Recurrent GBS disease is uncommon and poorly described, though appears to occur among 2–3% of infants with any invasive GBS disease. This phenomenon most frequently manifests as LOGBS in both the initial and the recurrent episodes, and most commonly affects preterm infants^14,33,55. Recurrent GBS disease may occur in the setting of recrudescence of the original GBS serotype in a colonized infant; most studies of recurrent disease find identical GBS strains in each episode of disease^55,56. In one study of 21 infected infants and their 20 mothers, oropharyngeal and gastrointestinal GBS colonization was present in half of the infants at the completion of appropriate intravenous antibiotic therapy. Rifampin was administered to infants with persistent colonization and to their mothers, but this treatment failed to eradicate colonization in the majority of the dyads⁵⁷. The association of GBS-positive breast milk with recurrent GBS disease is controversial. In a case series of 48 LOGBS cases associated with GBS-positive breast milk, 35% of cases were recurrent³⁸. However, breast milk is also an important source of protection from neonatal GBS disease (via maternal serotype-specific GBS antibodies, if present), and it is unclear whether GBS-positive breast milk causes LOGBS or if it merely reflects a site of maternal colonization⁴⁹. Horizontal transmission may account for episodes of recurrent disease with discordant GBS serotypes^14,55. Immature adaptive immune responses reducing neonatal GBS antibody production may also compound susceptibility to recurrent infection.

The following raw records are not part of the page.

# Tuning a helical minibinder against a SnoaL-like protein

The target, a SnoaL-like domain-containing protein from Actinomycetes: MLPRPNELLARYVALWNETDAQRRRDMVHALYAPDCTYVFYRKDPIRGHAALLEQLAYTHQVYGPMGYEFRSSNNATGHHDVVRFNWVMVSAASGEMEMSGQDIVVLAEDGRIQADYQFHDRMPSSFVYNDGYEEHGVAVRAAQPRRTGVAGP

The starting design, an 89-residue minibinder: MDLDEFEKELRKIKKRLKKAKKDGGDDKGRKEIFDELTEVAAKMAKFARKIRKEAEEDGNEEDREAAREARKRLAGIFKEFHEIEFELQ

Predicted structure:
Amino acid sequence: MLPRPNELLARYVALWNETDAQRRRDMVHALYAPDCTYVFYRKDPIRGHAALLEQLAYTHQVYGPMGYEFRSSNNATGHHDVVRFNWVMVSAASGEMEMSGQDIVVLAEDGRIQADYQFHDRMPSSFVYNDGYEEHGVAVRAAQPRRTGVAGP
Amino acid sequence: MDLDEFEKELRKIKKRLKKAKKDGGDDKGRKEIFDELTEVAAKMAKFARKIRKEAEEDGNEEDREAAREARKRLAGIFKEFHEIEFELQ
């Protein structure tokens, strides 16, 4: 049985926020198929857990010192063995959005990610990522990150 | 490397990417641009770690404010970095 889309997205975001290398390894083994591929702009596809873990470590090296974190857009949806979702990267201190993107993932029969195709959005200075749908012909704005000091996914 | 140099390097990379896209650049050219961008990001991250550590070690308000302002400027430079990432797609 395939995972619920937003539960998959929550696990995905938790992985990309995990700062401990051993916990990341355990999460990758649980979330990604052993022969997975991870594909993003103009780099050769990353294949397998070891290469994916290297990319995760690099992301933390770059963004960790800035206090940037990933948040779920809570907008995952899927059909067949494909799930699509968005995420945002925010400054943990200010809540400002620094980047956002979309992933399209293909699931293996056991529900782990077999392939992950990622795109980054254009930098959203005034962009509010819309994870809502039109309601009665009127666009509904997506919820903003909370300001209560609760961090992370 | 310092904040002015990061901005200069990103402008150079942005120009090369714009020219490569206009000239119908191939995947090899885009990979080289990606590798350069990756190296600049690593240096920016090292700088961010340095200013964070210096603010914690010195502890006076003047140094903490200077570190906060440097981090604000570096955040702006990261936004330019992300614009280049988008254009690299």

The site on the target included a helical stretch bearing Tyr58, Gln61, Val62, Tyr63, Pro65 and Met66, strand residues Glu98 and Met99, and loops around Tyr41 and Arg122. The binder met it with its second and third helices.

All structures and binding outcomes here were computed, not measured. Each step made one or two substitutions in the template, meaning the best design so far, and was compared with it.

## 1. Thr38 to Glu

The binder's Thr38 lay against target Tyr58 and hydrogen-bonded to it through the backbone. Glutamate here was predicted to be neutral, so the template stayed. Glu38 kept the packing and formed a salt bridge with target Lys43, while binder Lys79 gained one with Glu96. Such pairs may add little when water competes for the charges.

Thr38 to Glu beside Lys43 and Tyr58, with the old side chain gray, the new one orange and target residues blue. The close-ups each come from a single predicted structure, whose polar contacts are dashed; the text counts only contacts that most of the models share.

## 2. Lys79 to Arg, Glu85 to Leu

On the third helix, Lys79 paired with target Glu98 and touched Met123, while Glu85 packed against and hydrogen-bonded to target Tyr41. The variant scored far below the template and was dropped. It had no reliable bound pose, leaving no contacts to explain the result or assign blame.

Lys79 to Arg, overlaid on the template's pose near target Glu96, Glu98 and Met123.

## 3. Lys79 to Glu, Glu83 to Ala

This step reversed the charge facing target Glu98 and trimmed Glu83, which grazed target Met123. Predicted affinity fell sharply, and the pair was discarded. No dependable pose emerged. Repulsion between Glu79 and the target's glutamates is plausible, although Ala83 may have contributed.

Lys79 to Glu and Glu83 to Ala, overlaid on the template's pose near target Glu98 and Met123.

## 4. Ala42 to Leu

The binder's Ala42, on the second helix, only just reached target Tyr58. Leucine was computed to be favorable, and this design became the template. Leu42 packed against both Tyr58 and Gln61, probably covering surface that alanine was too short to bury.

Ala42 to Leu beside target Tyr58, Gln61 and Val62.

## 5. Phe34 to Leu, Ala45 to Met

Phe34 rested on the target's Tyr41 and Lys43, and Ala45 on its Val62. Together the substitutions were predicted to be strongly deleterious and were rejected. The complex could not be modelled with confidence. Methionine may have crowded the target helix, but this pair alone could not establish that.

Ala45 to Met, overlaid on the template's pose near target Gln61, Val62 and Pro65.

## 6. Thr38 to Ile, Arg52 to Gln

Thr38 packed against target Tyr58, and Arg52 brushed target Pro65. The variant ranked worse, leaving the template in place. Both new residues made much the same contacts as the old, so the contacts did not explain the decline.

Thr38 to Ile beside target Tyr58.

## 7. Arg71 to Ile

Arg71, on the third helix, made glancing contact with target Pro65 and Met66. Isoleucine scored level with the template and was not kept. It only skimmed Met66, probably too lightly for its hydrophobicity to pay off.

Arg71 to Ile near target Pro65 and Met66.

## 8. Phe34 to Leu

Very Late-Onset GBS Disease

“Very late-onset” GBS disease in infancy presents on or after day 90 of age. Very-late onset GBS disease accounts for 10–25% of all GBS cases presenting after 7 days of age^34,54,58. Median ages at presentation are 115 days (range 91–226 days)⁵⁴ and 118 days (interquartile range 98–790 days)³⁴. Similar to LOGBS, bacteremia and meningitis are the primary clinical disease manifestations. Preterm birth is a consistent risk factor^{14,54,58–60}. A national surveillance study of 242 late-onset GBS meningitis cases in France identified a significantly higher prevalence of infants born <32 weeks gestation among infants with very late-onset disease (32%) compared to late-onset disease (7%)⁵⁴. The vulnerability of very preterm infants may be related to reduced exposure to protective, transplacentally-acquired GBS-specific antibodies as well as to prolonged immature innate immune responses. Innate or acquired immunodeficiency is also reported in the setting of very late-onset GBS disease, including hypogammaglobulinemia, symptomatic HIV infection, and immunosuppression following organ transplant^14,34,59.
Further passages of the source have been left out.